The recognition of molecular mechanisms involved in cancer cell resistance to anticancer drugs may improve basic knowledge of signalling pathways and also improve outcomes in patients with drug-resistant cancers that have poor prognosis, such as triple negative breast cancer (TNBC) and metastatic melanoma. Integrins are cell surface molecules that mediate sensitivity to anticancer drugs, migration and invasion, and therefore represent a suitable target for therapy. The focal adhesions (FA) are sites of attachment between cells and extracellular matrix which, by variation of FA protein composition, may mediate differential responses upon anticancer drug exposure.
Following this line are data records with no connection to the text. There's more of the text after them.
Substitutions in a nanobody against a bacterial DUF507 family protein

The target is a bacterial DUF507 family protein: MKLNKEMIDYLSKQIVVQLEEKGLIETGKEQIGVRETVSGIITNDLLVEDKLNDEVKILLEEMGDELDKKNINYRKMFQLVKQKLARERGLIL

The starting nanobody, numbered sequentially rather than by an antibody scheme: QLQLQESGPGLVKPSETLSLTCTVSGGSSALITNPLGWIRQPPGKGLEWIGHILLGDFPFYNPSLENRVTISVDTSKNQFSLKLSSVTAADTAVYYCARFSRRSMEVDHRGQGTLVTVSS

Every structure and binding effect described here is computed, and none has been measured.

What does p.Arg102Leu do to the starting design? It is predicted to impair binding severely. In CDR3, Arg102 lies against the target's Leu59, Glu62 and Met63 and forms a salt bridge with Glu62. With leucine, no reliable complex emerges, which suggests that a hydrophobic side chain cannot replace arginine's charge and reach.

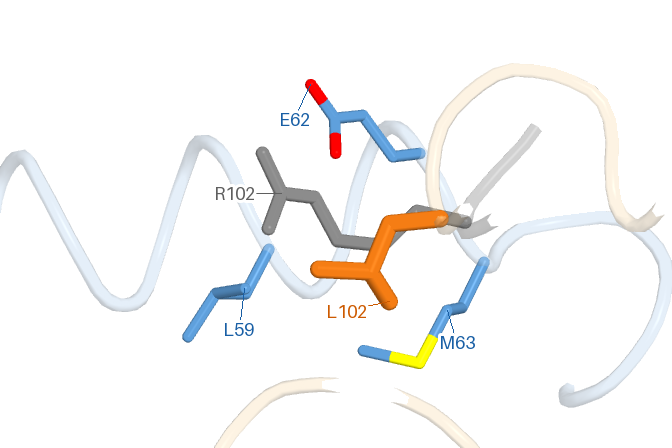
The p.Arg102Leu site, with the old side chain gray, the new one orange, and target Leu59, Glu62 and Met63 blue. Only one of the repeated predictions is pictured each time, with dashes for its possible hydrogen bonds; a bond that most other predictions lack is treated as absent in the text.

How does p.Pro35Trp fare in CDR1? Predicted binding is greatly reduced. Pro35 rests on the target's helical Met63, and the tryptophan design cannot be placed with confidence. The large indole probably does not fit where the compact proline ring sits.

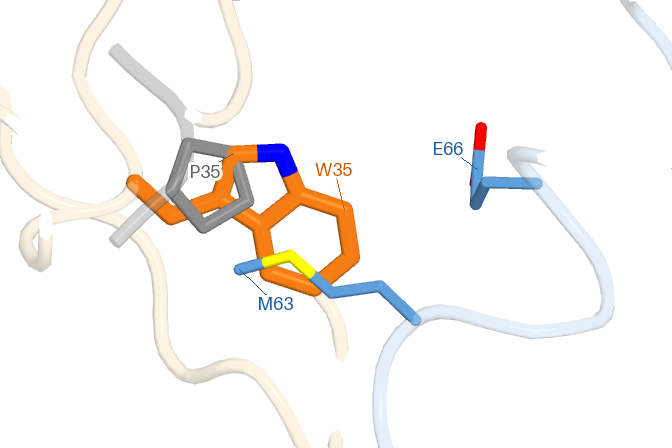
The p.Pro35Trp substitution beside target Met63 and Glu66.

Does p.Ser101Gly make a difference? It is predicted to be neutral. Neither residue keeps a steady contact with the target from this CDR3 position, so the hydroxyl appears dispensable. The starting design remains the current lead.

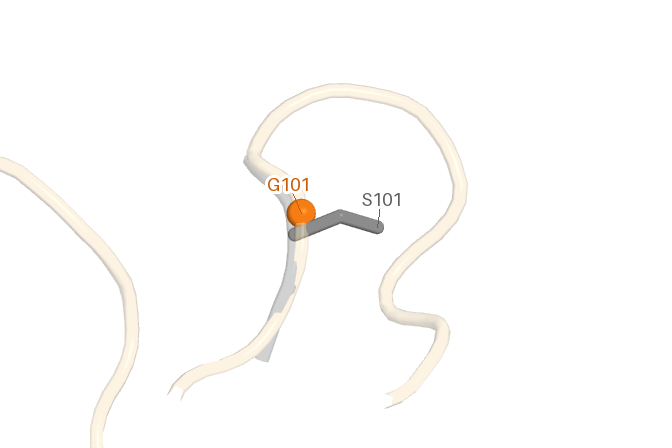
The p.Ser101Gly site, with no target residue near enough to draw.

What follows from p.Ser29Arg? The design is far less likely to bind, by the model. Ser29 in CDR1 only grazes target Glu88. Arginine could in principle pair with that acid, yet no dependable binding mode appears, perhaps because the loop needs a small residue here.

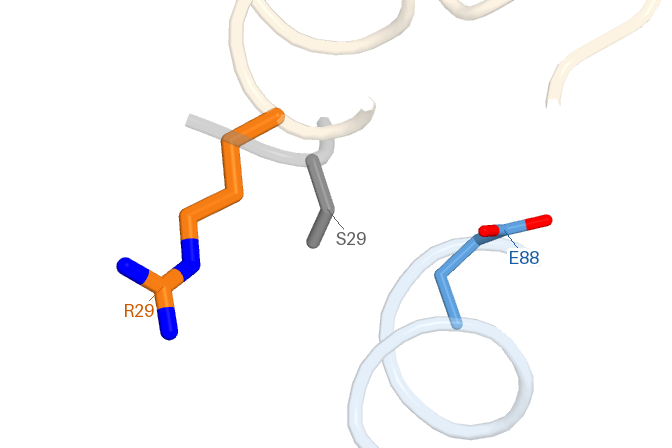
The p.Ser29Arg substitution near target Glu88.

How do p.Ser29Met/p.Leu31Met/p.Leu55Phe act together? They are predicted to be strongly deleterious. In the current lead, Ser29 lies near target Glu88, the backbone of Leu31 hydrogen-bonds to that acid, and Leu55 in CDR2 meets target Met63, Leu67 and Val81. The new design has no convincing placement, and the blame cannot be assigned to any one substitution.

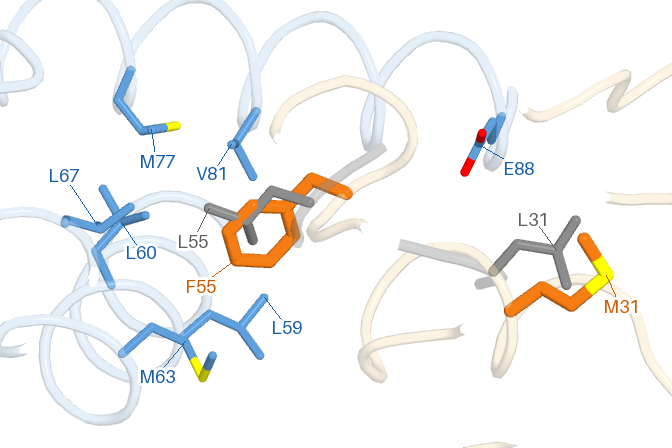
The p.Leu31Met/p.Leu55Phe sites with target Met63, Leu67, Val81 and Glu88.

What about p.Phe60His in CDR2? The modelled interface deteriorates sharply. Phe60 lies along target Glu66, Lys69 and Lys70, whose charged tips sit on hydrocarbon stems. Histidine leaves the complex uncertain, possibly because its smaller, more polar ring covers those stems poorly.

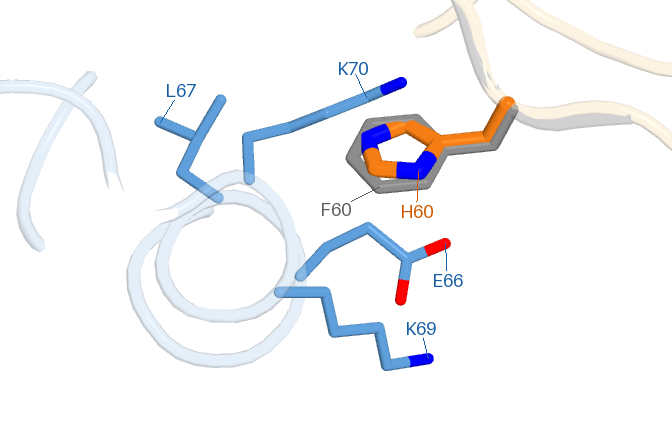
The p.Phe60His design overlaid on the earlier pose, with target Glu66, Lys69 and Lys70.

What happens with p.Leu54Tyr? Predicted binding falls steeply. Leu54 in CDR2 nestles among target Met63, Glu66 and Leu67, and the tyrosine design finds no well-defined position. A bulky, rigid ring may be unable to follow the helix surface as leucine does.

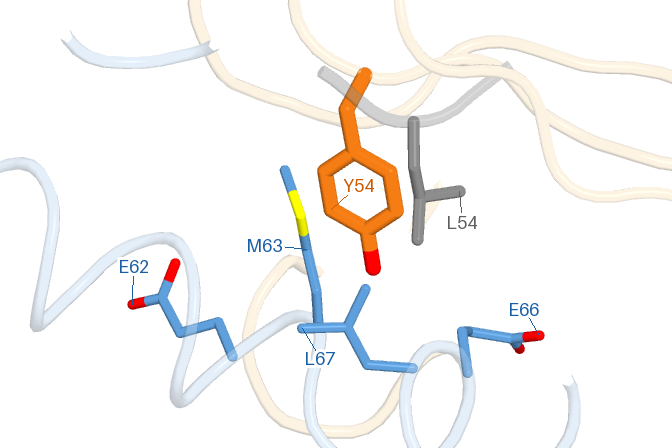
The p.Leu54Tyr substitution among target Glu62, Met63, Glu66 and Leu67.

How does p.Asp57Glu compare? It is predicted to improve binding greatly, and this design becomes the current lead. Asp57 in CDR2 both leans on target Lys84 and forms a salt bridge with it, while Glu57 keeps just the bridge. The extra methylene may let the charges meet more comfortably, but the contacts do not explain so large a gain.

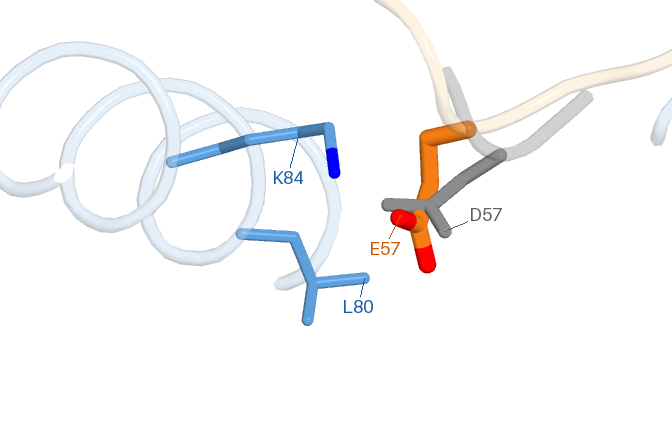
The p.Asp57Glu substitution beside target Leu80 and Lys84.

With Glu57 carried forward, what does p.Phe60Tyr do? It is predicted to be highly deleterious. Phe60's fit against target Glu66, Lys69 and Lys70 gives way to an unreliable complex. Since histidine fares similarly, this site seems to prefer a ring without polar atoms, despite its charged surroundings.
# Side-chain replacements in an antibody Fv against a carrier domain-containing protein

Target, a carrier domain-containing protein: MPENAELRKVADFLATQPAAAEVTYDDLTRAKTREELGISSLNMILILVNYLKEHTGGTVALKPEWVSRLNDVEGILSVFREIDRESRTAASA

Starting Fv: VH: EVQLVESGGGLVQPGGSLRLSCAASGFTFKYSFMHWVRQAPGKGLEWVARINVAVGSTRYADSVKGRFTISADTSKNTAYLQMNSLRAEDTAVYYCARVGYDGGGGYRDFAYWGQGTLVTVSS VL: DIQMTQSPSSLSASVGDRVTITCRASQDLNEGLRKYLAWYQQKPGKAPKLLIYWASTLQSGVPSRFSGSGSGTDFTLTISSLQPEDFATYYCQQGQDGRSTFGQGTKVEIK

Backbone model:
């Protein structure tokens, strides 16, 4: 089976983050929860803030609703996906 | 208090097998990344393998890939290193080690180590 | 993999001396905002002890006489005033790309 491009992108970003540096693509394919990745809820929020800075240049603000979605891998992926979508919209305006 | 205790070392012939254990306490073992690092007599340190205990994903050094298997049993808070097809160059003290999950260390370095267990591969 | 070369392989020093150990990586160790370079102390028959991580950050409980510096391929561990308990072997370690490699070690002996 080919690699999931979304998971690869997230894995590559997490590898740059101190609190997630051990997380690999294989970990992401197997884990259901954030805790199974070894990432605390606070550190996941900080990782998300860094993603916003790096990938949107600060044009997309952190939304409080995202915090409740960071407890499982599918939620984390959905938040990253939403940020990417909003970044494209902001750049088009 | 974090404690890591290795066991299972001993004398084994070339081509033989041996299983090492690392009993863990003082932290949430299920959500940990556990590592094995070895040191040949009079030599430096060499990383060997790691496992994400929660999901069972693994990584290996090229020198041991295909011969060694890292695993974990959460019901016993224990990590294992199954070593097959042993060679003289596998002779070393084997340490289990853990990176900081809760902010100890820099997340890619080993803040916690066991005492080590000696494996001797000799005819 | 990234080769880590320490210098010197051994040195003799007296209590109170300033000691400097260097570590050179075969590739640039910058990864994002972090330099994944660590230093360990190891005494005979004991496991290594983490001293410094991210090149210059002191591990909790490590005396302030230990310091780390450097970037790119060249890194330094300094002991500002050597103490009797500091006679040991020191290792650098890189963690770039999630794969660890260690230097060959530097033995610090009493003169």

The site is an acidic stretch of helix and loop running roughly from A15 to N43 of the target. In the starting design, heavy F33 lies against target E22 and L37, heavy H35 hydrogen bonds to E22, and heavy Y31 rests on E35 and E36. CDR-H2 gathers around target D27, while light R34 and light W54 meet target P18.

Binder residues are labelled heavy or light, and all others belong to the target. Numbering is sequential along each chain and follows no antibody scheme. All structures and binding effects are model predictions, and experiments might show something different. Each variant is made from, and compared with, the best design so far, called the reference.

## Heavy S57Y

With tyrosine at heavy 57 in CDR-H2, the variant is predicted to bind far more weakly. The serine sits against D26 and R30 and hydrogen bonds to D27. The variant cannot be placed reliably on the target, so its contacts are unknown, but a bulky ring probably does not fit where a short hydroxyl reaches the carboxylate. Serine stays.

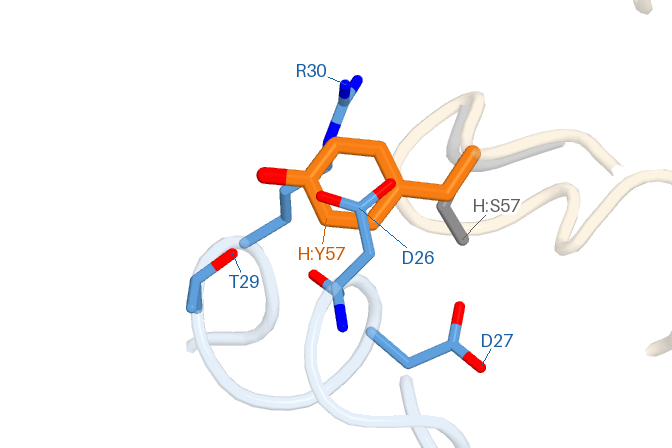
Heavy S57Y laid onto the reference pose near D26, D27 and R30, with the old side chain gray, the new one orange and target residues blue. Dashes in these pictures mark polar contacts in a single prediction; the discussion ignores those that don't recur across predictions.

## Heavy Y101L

Our project investigates the molecular mechanism of sensitisation of TNBC and melanoma cell lines to anticancer drugs paclitaxel, vincristine and cisplatin upon knockdown of integrins αvβ3, αvβ5, αvβ6, α3β1, α4β1 and α5β1 using integrin subunit specific siRNAs (β3, β5, β6, αv, α3, α4 or α5). In addition, our goal is to identify how a specific integrin knockdown influences cell migration and invasion. The FA protein composition will be investigated before and upon integrin silencing. Finally, we will also monitor formation and temporal evolution of FA in living cells during spreading or migration.

The understanding of integrin pathways involved in the sensitivity to anticancer drugs, migration and invasion processes may provide novel insights into biology of these cancer cells and identify new target molecules in TNBC or melanoma.